As the son returns to his father Luke says, “But while he was still a long way off, his father saw him and was filled with compassion for him. he RAN to his son, threw his arms around him and kissed him.” God’s grace is always the opposite of how I imagine it playing out in my mind.

When I think I’ll be rejected, God wants to restore me. When I think God will be disappointed, He wants to delight in me. When I think God will be angry, he wants to amaze me with his affections. When I see retaliation, God sees someone who needs to be rescued, regenerated and reconciled to Him.

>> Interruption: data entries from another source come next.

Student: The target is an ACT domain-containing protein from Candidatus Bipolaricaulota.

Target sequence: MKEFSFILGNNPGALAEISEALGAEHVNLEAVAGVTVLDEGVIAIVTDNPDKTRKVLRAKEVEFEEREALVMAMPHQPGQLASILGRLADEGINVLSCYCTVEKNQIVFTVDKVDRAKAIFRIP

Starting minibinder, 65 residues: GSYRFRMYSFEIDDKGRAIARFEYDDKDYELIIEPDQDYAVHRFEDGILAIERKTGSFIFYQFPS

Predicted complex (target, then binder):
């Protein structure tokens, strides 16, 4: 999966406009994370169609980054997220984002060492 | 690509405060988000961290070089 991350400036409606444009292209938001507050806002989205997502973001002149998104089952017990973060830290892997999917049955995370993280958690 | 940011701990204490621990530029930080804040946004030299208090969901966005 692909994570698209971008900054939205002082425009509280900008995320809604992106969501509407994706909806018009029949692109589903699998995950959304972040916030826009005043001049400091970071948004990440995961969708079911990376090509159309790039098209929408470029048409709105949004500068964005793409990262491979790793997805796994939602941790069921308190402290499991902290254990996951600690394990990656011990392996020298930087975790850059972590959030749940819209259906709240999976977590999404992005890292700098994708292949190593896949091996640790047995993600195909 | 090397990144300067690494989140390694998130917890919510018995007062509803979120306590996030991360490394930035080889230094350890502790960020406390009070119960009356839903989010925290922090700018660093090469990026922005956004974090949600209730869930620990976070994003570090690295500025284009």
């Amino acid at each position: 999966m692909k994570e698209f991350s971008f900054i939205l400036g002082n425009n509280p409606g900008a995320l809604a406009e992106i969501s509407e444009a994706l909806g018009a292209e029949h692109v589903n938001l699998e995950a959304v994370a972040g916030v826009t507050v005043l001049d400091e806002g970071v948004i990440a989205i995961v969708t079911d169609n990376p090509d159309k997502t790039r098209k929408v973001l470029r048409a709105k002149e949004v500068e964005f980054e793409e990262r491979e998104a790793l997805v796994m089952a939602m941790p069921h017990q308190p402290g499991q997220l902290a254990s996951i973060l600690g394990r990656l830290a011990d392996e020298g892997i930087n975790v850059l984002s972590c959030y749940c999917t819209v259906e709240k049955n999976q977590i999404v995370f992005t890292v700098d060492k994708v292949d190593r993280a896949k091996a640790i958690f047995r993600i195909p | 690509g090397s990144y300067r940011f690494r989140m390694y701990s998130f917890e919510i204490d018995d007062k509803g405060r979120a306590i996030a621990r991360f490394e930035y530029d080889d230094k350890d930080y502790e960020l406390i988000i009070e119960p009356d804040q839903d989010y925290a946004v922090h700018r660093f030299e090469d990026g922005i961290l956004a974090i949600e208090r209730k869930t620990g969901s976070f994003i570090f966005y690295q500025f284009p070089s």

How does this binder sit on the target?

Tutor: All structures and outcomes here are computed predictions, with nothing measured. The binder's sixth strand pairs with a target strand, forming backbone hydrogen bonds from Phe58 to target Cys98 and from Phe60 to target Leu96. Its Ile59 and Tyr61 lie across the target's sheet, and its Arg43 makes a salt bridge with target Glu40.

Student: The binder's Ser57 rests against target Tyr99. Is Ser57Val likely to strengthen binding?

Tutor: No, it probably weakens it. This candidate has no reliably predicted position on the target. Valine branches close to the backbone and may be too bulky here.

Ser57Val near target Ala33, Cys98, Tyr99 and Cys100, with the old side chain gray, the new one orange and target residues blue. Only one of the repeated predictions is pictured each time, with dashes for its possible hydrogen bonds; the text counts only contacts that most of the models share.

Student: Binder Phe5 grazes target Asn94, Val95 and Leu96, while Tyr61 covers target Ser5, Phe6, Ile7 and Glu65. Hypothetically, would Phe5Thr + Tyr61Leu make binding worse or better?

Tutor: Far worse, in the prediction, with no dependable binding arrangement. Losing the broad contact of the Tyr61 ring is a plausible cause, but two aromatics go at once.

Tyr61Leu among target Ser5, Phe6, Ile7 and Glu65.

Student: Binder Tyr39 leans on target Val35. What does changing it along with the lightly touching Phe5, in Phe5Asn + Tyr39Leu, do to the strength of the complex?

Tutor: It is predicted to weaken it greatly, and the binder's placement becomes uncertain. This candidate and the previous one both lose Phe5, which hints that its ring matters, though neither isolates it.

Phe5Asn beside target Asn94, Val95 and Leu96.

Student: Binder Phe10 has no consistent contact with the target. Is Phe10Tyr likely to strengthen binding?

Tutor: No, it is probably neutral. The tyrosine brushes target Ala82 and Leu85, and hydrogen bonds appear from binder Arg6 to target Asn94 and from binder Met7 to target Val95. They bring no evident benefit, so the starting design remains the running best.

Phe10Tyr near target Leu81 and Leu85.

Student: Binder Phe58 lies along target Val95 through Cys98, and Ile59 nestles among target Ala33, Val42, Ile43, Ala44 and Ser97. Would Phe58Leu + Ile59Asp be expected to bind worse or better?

When I think God will be angry, he wants to amaze me with his affections. Click To Tweet

I love the verse says while he was still A LONG WAY OFF. This one sentence makes me cry. While I still felt miles away from my mighty and marvelous creator He RAN to me. I was finally taking steps back to His arms. I was returning to Him. I changed my direction. I came to my senses, repented and returned to my rightful place with God. When the son finally gets to his father he confesses, repents and says he is unworthy to be called his son and desperately just wants to at least be like one of his hired men. Even that was far better than living with pigs.

What happens next? The father doesn’t yell, condemn or laugh. The father clothes him in three things – the best robe, a ring for his finger and sandals for his feet. He gives him gifts instead of guilt. They bring the fattened calf, have a feast and celebrate that his once dead son has come alive again. He throws a party instead of throwing him away. He was lost and now is found. He not only accepts his son back into his family, but restores his dignity and redeems his past.

I can’t imagine how the father felt every day waiting for his son to return. Maybe he heard other people coming down the road and rushed to the window hoping it was his son? Maybe every time someone knocked on his door he expectantly opened it hoping it was finally his lost son returning? Maybe when he was around other people he continued to hope for a glimpse of his son in the crowd? I imagine that’s how it feels for our father in heaven. He is all-knowing, but He is hoping and waiting for his lost children to return to him. I wonder if he wept as I wandered? I wonder if he was filled with sorrow as I squandered?

But the moment He saw my heart on the horizon what He hoped for was finally coming home.

I don’t know where you are today. Maybe you think everything I just shared is stupid. Maybe you just realized that you feel lifeless and want to be made alive in Christ. You crave that restoration. If your thought is, “There’s gotta be more to life!” I can assure you there is, because that was my exact thought when I hit the bottom of my poisonous pit.  God always has his grace goggles on. He will welcome you back with open arms, lavish you in his perfect love and make you new. My prayer is that I put away any goggles that are preventing me from seeing others as Christ sees them. My prayer is that I exchange my anger goggles, unforgiving goggles, pride goggles, people-pleasing goggles for the goggles of God’s grace.  My prayer is that instead of getting lost in the ways of the world, I will get lost in God’s word where I am truly found and where I find freedom.